» **Prompt**
Answer with the exact lines of the following material from the one containing "The target had" through the one containing "structure tokens, strides", both end lines included.
○ ○ ○
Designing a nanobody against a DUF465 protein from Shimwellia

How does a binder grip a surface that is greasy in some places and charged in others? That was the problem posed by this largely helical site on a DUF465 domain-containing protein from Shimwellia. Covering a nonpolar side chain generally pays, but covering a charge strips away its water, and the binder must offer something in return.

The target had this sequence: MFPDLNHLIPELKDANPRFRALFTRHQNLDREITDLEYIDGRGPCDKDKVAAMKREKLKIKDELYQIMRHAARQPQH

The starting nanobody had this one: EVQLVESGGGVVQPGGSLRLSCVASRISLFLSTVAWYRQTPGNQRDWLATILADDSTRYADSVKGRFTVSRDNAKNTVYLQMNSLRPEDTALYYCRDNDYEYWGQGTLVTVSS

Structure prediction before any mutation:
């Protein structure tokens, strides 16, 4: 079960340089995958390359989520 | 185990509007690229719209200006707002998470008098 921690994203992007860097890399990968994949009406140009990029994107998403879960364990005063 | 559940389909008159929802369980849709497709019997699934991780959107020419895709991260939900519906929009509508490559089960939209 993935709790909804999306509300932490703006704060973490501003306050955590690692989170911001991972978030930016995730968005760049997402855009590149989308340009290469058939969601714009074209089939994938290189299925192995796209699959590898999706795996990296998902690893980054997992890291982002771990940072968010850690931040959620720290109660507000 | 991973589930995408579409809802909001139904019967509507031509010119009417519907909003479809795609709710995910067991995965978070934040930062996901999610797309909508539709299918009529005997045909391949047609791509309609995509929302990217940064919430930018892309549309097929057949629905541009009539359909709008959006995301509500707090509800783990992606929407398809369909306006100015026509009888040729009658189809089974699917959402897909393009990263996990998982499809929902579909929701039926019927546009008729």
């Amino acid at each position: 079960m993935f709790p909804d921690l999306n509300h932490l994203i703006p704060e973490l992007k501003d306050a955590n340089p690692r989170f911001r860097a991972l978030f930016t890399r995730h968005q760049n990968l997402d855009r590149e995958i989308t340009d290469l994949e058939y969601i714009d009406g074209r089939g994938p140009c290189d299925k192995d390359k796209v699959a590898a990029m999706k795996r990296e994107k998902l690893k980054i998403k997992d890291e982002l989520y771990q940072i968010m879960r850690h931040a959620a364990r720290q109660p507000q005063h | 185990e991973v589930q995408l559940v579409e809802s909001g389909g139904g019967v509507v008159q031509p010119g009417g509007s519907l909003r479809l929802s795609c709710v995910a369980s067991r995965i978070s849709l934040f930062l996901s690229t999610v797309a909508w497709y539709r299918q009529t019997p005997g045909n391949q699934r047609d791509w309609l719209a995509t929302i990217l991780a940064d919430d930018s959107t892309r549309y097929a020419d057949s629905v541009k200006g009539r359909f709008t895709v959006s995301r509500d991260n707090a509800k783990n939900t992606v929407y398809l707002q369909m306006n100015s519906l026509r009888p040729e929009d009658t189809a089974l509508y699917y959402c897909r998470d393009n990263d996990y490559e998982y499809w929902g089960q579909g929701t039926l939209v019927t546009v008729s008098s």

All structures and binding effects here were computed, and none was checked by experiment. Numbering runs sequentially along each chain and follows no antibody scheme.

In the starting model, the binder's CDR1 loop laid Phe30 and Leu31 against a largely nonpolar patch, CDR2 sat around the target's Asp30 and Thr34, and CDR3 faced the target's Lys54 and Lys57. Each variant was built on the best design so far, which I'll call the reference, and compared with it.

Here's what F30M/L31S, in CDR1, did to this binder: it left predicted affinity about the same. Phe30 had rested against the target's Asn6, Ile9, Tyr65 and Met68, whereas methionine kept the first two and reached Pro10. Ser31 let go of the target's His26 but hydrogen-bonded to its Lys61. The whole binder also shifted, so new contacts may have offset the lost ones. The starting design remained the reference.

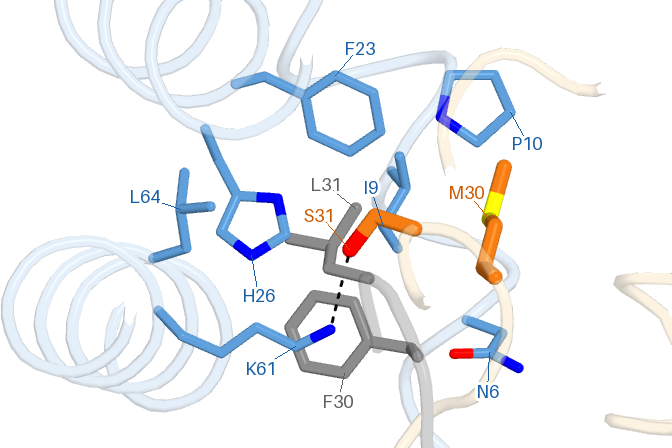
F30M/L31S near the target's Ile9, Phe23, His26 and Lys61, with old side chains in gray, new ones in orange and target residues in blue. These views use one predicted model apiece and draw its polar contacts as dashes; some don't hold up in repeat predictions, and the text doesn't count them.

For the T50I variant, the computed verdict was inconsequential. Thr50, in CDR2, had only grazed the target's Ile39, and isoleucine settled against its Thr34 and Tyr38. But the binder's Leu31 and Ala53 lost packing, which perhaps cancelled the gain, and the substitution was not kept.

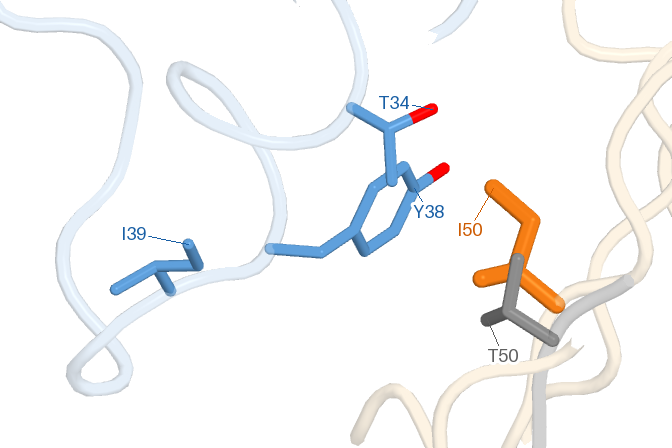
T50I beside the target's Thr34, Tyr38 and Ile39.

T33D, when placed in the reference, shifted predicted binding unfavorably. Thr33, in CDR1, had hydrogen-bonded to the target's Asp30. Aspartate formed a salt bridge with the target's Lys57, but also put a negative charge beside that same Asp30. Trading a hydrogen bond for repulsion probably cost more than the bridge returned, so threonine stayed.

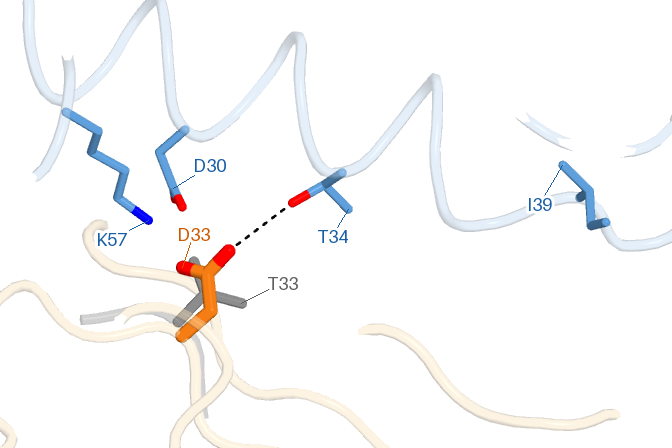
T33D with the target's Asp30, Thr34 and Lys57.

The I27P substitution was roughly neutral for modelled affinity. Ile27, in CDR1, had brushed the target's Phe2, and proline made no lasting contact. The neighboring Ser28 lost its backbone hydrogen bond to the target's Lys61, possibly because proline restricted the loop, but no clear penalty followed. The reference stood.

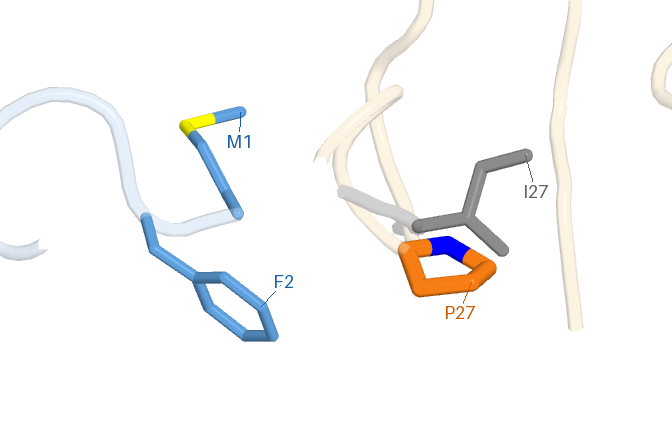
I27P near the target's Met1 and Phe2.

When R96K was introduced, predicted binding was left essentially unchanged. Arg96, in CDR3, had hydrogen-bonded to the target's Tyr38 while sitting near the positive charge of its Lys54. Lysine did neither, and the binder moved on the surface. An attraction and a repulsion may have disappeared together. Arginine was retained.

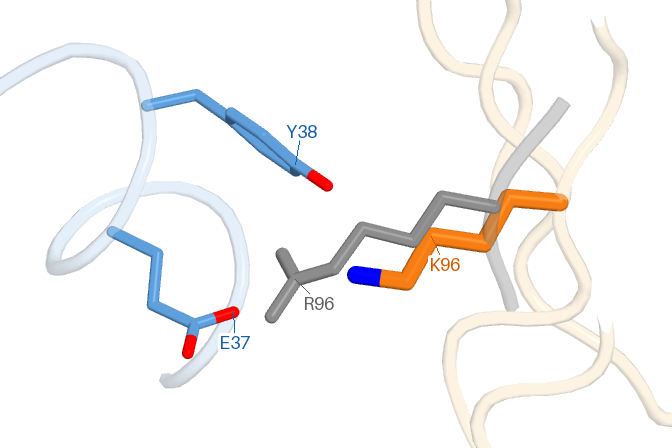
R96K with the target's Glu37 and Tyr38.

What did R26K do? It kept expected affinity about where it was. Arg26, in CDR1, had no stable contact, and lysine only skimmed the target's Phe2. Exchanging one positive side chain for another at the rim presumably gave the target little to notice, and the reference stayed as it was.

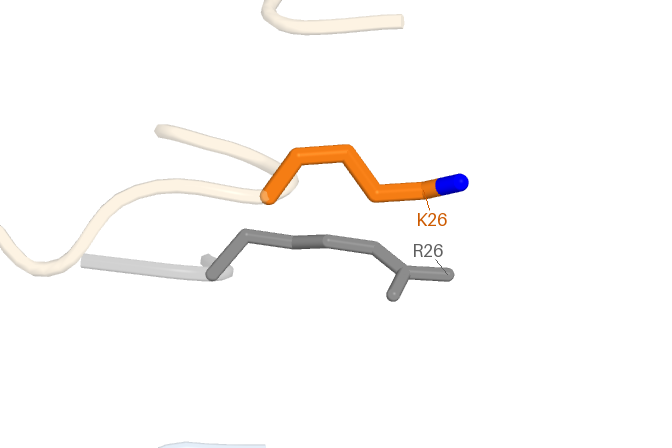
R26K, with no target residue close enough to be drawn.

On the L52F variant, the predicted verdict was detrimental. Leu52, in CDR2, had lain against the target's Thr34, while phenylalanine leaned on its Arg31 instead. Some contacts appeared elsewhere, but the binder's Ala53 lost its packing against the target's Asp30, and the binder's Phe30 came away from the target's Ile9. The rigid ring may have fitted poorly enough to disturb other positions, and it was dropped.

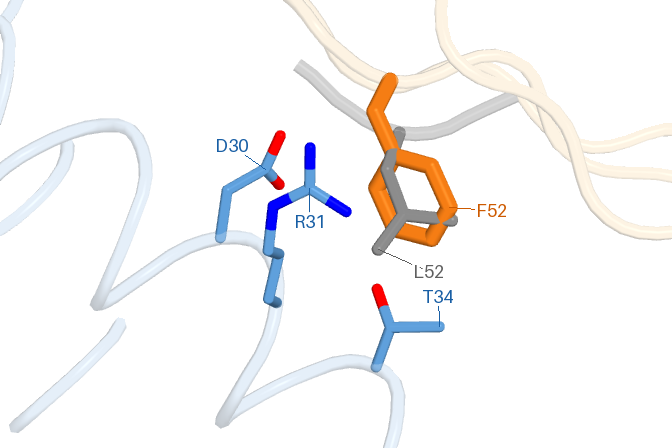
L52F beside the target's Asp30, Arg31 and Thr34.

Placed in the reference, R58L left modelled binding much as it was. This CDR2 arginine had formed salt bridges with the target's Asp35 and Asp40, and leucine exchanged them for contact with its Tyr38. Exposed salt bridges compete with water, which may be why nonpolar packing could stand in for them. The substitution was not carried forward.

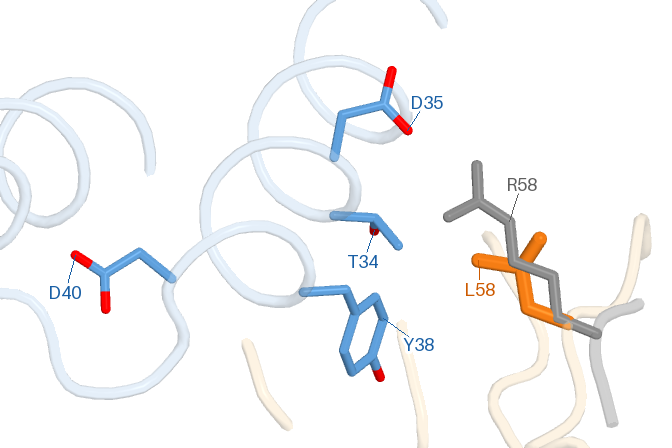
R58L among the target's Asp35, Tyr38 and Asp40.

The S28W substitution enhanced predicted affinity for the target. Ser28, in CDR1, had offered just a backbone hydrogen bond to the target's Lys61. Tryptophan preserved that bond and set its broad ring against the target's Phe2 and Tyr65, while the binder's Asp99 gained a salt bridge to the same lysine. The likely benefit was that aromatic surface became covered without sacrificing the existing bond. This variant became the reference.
○ ○ ○
» **Completed exercise**
The target had this sequence: MFPDLNHLIPELKDANPRFRALFTRHQNLDREITDLEYIDGRGPCDKDKVAAMKREKLKIKDELYQIMRHAARQPQH

The starting nanobody had this one: EVQLVESGGGVVQPGGSLRLSCVASRISLFLSTVAWYRQTPGNQRDWLATILADDSTRYADSVKGRFTVSRDNAKNTVYLQMNSLRPEDTALYYCRDNDYEYWGQGTLVTVSS

Structure prediction before any mutation:
């Protein structure tokens, strides 16, 4: 079960340089995958390359989520 | 185990509007690229719209200006707002998470008098 921690994203992007860097890399990968994949009406140009990029994107998403879960364990005063 | 559940389909008159929802369980849709497709019997699934991780959107020419895709991260939900519906929009509508490559089960939209 993935709790909804999306509300932490703006704060973490501003306050955590690692989170911001991972978030930016995730968005760049997402855009590149989308340009290469058939969601714009074209089939994938290189299925192995796209699959590898999706795996990296998902690893980054997992890291982002771990940072968010850690931040959620720290109660507000 | 991973589930995408579409809802909001139904019967509507031509010119009417519907909003479809795609709710995910067991995965978070934040930062996901999610797309909508539709299918009529005997045909391949047609791509309609995509929302990217940064919430930018892309549309097929057949629905541009009539359909709008959006995301509500707090509800783990992606929407398809369909306006100015026509009888040729009658189809089974699917959402897909393009990263996990998982499809929902579909929701039926019927546009008729």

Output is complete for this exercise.